James Ward Eddy (1832-1916)

1832 – Born May 30 in Java, New York; the son of John Eddy and Caroline Ward.

1850 – Educated at Genesee Wesleyan Seminary and Genesee College in Lima, New York; becomes a school teacher.

1853 – Moves to Illinois.

1855 – Studies law and is admitted to the bar in Chicago, Illinois; begins practicing law in Batavia, Illinois, serves on the Board of Education and the Board of Supervisors, and subsequently becomes friends with fellow Illinois lawyer Abraham Lincoln.

1857 – Marries Isabelle A. Worsley Feb. 19 in Kane County, Illinois.

1858 – Daughter Carrie born.

1861 – In Washington, DC, on April 14, at the invitation of the Attorney General to discuss a federal judgeship in New Mexico he enlists in and serves with the Frontier Guard, as one of 116 citizen soldiers charged with protecting the nation’s Capitol, the White House and President Abraham Lincoln during the chaotic first few weeks of the Civil War.

1865 – Becomes one of the officers of the Illinois & Fox River Railroad.

1866 – As a member of the House Legislature from Kane County, he obtains a charter for the Millington Canal & Water Power Company.

1867 – Elected as a member of the Illinois House of Representatives.

1868 – Son George is born.

1869 – Speaks at the Reunion of the 124th Illinois Regiment held in Batavia, as reported in the October 2 issue of the Sacramento Daily Union.
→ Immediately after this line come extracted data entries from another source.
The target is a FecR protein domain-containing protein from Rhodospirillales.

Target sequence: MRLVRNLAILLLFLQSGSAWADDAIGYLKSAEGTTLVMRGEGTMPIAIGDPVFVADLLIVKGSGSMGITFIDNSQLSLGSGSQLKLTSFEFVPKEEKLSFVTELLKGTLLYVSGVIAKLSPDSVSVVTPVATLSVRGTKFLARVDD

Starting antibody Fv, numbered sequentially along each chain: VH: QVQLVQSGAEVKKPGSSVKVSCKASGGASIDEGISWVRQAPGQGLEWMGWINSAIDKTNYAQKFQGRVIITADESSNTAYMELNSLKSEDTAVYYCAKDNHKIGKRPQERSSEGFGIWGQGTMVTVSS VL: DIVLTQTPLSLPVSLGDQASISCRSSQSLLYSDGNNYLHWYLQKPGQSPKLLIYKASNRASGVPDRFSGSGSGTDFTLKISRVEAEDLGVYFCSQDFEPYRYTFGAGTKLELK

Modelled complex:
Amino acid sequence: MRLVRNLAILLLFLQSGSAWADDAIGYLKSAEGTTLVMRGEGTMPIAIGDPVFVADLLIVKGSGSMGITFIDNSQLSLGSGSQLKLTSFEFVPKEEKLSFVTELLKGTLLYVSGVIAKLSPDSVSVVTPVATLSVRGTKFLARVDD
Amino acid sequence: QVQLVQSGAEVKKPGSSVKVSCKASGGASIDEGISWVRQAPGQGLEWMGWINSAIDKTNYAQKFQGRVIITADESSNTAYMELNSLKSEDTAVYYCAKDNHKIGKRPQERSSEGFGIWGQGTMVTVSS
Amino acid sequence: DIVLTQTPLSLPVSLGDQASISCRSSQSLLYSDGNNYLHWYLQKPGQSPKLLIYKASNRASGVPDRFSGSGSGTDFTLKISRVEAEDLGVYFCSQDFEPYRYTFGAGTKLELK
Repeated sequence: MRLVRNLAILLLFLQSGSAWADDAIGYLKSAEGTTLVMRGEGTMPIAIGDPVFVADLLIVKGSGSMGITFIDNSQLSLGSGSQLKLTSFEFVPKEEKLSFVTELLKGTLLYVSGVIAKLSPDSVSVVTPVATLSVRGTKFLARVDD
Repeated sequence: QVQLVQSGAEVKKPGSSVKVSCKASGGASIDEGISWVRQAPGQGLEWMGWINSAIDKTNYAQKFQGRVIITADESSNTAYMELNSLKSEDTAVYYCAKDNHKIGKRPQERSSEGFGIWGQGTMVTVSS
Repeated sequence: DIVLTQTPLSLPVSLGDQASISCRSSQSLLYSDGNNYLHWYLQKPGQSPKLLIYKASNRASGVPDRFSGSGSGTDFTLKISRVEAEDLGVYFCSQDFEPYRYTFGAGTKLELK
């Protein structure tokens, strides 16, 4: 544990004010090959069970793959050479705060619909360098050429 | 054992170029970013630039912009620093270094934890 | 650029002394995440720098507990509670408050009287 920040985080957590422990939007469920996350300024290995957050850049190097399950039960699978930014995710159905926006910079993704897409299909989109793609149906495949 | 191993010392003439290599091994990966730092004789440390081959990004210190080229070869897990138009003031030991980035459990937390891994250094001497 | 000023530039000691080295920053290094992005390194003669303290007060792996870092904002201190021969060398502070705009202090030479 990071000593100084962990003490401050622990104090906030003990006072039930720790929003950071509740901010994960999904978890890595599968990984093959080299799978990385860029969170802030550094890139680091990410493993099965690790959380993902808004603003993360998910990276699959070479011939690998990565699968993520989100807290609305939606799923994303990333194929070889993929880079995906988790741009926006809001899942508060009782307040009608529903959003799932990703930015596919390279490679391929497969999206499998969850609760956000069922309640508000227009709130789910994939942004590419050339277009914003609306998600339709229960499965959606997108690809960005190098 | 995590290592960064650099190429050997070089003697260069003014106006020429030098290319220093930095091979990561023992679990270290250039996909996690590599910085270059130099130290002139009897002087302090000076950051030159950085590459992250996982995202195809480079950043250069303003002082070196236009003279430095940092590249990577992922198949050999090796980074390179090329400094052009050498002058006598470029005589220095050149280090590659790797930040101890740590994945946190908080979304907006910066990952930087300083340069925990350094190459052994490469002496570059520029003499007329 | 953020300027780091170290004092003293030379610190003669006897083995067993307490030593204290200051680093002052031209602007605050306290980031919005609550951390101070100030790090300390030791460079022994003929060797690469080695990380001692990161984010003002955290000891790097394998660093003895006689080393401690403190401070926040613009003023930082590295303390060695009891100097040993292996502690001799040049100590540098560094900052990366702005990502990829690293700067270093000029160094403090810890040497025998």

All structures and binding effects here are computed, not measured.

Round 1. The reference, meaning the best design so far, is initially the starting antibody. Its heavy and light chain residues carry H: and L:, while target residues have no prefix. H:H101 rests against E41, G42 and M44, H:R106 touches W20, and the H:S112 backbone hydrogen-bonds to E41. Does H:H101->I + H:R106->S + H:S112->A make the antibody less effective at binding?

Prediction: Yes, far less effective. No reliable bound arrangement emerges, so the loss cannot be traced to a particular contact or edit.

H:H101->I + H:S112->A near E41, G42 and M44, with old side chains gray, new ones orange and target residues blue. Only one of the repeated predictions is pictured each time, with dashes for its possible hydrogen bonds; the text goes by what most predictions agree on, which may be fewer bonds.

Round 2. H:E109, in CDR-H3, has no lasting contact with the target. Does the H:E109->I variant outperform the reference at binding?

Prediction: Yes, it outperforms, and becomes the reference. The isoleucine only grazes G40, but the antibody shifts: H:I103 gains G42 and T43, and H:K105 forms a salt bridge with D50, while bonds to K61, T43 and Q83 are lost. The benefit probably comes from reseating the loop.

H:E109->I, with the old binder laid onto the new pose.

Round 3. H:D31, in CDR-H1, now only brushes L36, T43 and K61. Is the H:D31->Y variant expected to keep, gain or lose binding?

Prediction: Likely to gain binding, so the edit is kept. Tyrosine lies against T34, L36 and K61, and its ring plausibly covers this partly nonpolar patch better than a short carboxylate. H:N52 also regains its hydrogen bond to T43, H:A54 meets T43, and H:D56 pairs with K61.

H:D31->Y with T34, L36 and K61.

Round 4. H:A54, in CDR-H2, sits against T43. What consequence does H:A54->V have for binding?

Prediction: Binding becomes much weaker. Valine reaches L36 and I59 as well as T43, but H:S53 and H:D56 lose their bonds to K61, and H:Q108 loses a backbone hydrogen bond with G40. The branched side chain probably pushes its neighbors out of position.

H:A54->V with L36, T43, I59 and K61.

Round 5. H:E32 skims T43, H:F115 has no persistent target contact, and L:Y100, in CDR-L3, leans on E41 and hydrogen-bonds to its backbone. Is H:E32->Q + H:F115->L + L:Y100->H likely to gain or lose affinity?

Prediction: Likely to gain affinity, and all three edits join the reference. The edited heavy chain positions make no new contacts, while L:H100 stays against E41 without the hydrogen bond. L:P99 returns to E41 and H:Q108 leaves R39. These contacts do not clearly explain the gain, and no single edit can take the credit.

1871 – Elected a state senator in Illinois.

1881 – Relocates to Arizona; becomes president of the Arizona Mineral Belt Railroad and commences construction of a rail connection from the southern part of the state to the existing Atchinson, Topeka & Santa Fe Railway in the north.
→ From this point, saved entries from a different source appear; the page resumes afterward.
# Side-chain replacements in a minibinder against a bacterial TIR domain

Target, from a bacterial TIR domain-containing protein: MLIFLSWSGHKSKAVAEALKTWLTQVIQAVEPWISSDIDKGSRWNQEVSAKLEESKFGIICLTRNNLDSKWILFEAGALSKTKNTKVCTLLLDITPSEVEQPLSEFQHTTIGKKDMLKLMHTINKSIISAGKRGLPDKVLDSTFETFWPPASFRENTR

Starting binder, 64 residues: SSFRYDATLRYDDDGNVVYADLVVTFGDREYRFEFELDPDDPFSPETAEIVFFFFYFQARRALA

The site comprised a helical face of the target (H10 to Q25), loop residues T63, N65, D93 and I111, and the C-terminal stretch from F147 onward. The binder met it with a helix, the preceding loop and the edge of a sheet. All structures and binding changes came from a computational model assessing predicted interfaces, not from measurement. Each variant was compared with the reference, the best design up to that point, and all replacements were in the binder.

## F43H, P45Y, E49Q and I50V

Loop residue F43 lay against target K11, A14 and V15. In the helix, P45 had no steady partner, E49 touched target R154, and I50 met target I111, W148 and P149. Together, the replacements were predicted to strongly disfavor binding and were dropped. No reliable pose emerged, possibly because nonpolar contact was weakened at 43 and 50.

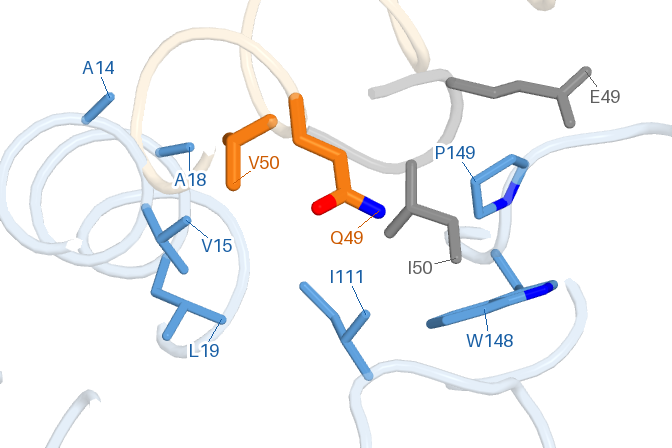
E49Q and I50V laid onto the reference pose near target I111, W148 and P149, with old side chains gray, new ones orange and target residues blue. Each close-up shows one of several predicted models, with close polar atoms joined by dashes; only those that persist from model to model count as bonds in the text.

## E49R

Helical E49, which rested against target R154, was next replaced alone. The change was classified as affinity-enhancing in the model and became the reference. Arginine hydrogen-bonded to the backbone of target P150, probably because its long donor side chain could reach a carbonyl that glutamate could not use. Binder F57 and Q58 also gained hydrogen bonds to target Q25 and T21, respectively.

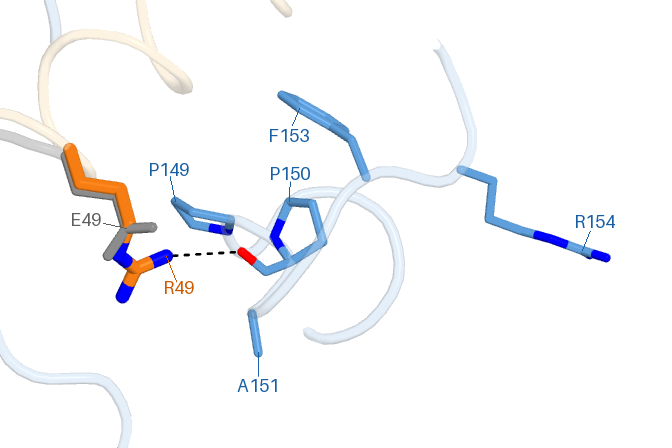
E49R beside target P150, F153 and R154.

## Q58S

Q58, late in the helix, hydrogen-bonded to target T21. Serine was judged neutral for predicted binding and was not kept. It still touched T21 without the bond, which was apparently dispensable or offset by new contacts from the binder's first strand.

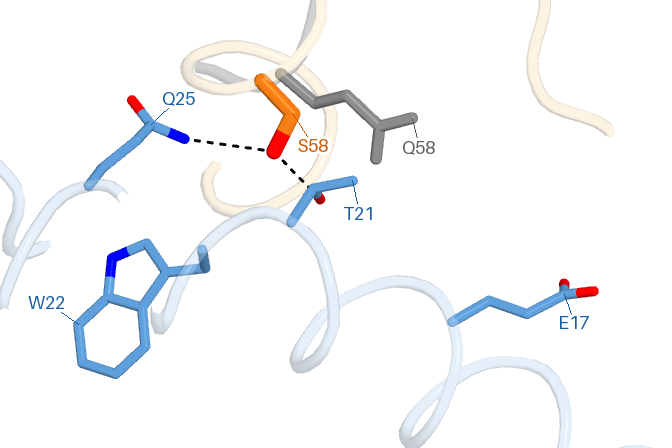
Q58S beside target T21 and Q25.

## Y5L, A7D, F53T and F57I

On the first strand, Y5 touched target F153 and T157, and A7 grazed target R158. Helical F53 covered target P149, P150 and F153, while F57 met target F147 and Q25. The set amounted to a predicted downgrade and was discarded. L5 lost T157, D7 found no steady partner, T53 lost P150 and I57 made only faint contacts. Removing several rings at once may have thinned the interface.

1883 – Halted from a lack of funding, the Arizona Mineral Belt Railroad is never completed and the company is dissolved.

1891 – Son George dies in Arizona at 23, reportedly from consumption (tuberculosis).

1896 – Moves to California in March from which he surveys the first transmission line for water power from the Kern River to Los Angeles; in October, his wife Isabelle dies.
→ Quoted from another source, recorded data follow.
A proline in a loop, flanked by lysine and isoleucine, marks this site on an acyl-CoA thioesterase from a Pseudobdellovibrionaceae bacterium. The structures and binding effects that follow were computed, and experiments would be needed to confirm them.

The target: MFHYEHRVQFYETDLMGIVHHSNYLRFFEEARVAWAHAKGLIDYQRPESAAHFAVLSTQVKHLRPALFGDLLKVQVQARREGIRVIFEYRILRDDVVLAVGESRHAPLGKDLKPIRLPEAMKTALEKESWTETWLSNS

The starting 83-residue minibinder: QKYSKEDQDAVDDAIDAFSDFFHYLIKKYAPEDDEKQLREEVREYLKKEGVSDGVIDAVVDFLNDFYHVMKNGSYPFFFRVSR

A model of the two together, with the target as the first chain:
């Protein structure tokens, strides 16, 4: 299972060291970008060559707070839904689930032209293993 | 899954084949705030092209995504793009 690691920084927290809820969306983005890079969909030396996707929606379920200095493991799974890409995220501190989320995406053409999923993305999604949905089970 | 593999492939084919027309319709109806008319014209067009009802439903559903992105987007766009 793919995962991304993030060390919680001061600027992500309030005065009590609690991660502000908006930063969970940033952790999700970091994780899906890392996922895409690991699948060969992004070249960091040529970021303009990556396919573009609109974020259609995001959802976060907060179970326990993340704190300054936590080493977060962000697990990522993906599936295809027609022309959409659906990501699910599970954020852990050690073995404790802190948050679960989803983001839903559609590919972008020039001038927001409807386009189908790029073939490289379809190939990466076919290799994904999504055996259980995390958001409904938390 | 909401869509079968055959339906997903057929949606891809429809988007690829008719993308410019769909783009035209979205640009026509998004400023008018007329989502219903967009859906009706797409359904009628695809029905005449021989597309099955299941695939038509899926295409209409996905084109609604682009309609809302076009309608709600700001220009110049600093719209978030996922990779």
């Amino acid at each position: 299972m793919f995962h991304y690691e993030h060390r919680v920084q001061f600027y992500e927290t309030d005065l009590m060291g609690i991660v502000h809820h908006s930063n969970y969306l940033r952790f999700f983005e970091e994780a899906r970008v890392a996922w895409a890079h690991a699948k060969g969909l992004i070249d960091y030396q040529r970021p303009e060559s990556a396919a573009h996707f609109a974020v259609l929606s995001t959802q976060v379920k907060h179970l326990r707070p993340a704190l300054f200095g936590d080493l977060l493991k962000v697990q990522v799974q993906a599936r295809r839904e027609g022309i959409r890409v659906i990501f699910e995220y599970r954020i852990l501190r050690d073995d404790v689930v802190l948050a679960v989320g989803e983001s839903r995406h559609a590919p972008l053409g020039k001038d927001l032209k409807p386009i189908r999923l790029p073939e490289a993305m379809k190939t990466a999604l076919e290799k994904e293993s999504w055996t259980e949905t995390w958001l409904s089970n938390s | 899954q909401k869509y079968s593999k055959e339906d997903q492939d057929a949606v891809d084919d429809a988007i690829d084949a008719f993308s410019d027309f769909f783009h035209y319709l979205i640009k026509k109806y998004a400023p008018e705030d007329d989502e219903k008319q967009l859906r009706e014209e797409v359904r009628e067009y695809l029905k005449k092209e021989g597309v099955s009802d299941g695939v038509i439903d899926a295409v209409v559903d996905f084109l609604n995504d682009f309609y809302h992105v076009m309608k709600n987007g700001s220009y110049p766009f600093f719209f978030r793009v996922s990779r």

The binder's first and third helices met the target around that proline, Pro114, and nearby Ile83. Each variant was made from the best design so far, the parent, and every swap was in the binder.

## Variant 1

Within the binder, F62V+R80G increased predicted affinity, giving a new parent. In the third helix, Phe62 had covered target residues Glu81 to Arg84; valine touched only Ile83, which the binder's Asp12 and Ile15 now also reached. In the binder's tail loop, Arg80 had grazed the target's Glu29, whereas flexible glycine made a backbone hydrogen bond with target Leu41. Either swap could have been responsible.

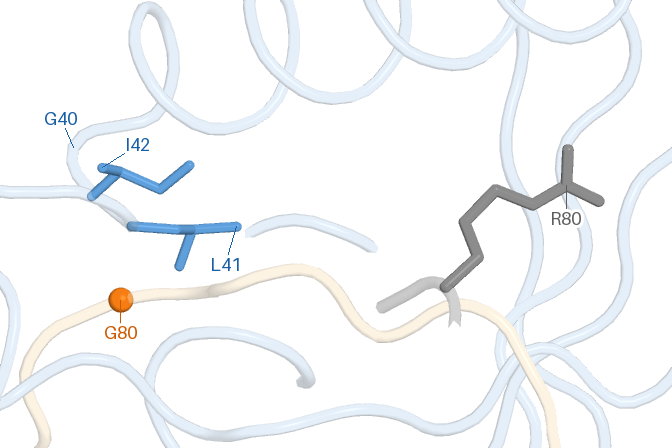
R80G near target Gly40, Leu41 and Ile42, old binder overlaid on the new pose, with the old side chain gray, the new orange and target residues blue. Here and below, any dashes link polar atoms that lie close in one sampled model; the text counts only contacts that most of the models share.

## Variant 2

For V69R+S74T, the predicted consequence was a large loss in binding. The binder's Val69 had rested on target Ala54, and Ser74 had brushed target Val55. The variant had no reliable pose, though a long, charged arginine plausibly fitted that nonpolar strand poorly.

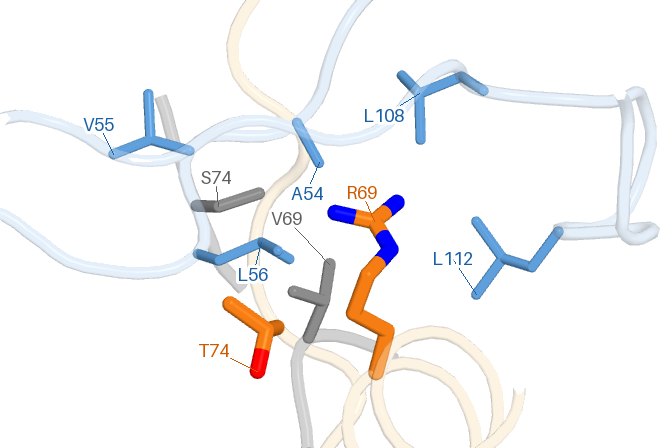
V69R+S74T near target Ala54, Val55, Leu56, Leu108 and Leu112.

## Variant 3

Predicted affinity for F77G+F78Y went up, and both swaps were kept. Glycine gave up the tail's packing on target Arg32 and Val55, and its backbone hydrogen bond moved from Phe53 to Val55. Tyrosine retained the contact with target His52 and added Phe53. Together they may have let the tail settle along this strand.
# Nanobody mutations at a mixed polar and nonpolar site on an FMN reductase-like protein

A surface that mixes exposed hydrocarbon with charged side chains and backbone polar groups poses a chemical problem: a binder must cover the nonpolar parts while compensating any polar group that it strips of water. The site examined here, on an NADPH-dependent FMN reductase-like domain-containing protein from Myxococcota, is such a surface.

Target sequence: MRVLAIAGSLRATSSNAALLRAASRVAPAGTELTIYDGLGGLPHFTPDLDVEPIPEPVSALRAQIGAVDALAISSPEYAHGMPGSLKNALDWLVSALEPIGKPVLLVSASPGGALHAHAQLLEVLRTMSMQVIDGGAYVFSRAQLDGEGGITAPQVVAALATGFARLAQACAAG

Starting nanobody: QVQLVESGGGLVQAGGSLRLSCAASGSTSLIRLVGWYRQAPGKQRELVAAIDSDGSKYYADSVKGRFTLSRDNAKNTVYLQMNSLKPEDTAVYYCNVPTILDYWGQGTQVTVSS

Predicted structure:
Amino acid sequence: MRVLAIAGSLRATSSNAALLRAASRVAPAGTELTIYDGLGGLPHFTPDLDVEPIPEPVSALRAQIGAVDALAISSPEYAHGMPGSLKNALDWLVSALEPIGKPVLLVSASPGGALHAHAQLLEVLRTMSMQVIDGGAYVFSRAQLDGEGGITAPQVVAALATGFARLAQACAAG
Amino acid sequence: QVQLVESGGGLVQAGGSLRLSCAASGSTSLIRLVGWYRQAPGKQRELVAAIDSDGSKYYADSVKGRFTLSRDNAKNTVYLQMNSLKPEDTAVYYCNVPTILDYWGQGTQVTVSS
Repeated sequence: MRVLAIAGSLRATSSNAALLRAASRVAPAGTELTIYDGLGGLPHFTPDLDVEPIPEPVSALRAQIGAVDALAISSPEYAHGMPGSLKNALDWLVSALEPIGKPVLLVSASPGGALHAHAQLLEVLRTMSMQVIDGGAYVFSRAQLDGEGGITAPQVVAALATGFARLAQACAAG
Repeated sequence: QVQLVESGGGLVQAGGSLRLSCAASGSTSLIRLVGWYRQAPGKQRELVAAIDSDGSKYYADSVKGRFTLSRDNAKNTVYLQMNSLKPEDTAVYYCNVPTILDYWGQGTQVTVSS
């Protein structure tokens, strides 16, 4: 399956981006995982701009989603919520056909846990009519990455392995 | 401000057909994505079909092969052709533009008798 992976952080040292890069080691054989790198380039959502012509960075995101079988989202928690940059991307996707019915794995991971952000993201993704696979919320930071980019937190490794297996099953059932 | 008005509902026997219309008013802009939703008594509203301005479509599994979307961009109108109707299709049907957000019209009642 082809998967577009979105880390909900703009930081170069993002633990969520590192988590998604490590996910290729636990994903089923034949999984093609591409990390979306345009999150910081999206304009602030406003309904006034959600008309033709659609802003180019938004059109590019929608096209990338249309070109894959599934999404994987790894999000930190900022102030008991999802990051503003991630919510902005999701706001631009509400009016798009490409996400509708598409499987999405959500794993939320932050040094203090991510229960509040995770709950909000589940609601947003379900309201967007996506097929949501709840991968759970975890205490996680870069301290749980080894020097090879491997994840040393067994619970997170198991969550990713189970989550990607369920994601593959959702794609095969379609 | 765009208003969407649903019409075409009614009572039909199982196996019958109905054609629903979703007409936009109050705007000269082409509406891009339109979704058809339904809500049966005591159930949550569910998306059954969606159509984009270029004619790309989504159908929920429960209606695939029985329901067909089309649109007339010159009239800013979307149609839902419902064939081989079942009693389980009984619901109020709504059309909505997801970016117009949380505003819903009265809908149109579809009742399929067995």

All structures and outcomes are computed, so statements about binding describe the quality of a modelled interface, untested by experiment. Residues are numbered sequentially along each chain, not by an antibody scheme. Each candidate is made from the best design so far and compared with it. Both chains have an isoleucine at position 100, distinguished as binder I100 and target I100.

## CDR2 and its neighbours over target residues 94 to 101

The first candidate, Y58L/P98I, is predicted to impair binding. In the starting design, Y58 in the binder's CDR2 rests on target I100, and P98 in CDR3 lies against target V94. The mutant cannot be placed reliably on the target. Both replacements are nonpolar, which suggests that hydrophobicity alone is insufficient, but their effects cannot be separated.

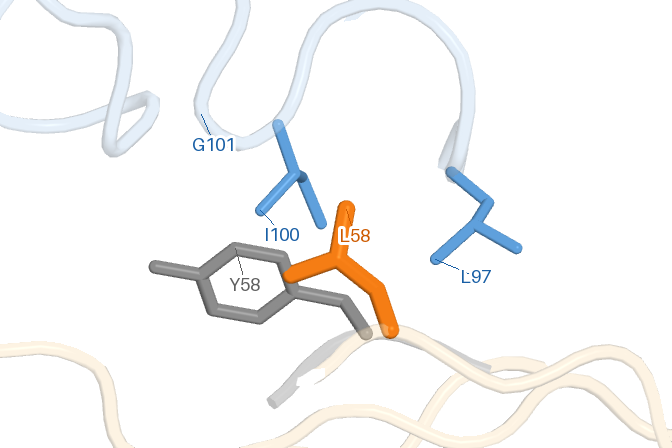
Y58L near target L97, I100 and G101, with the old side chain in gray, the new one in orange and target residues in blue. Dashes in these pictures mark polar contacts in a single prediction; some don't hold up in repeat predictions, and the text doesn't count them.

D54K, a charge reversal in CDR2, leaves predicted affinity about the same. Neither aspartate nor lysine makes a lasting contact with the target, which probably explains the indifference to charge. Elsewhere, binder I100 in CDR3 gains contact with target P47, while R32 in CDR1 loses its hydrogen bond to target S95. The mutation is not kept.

1901 – Upon his proposal receiving city approval in May, he constructs Angels Flight, an inclined funicular railway in Los Angeles beginning in August; it is completed in four months and opens to great acclaim and success December 31.

1902 – Marries Jane Martha Fisher, October 23, in Los Angeles County.

1903 – Named in December as president of the Griffith Park Railway; his project to build a funicular there as part of a proposed development to the park is ultimately abandoned when Henry Huntington breaks an agreement to build a connecting Los Angeles Railway Company line from the city into the park.

1905 – Completely rebuilds Angels Flight with newly designed cars running on elevated trestles, establishing a uniform 33-degree grade; financially backs the construction/completion of the Hill Crest Inn, a five-story, 47-unit apartment building on Olive Street immediately next door to Angels Flight.

1907 – An August 24 Los Angeles Express feature is printed exploring his time with the Frontier Guard in 1861.

1910 – Remodels Angels Flight’s arch and station house in the Beaux Arts style.

1912 – Sells Angels Flight and retires, moving to a home he has built in Eagle Rock, a community northeast of downtown Los Angeles where he then serves as vice-president of the California Children’s Home, president of the Los Angeles Orthopedic Hospital, and as a member of the Chamber of Commerce.

1913 – His wife Jane dies in March.

1915 – A June 3 article in the Eagle Rock Sentinel reports him speaking at an event honoring Decoration Day (now Memorial Day) about his time in Washington, DC, during the outbreak of the Civil War.

1916 – Eddy dies in April at his home in Eagle Rock. He, his two wives, daughter and son are interred at the Eddy Family plot within Hollywood Memorial Park (now Hollywood Forever Cemetery).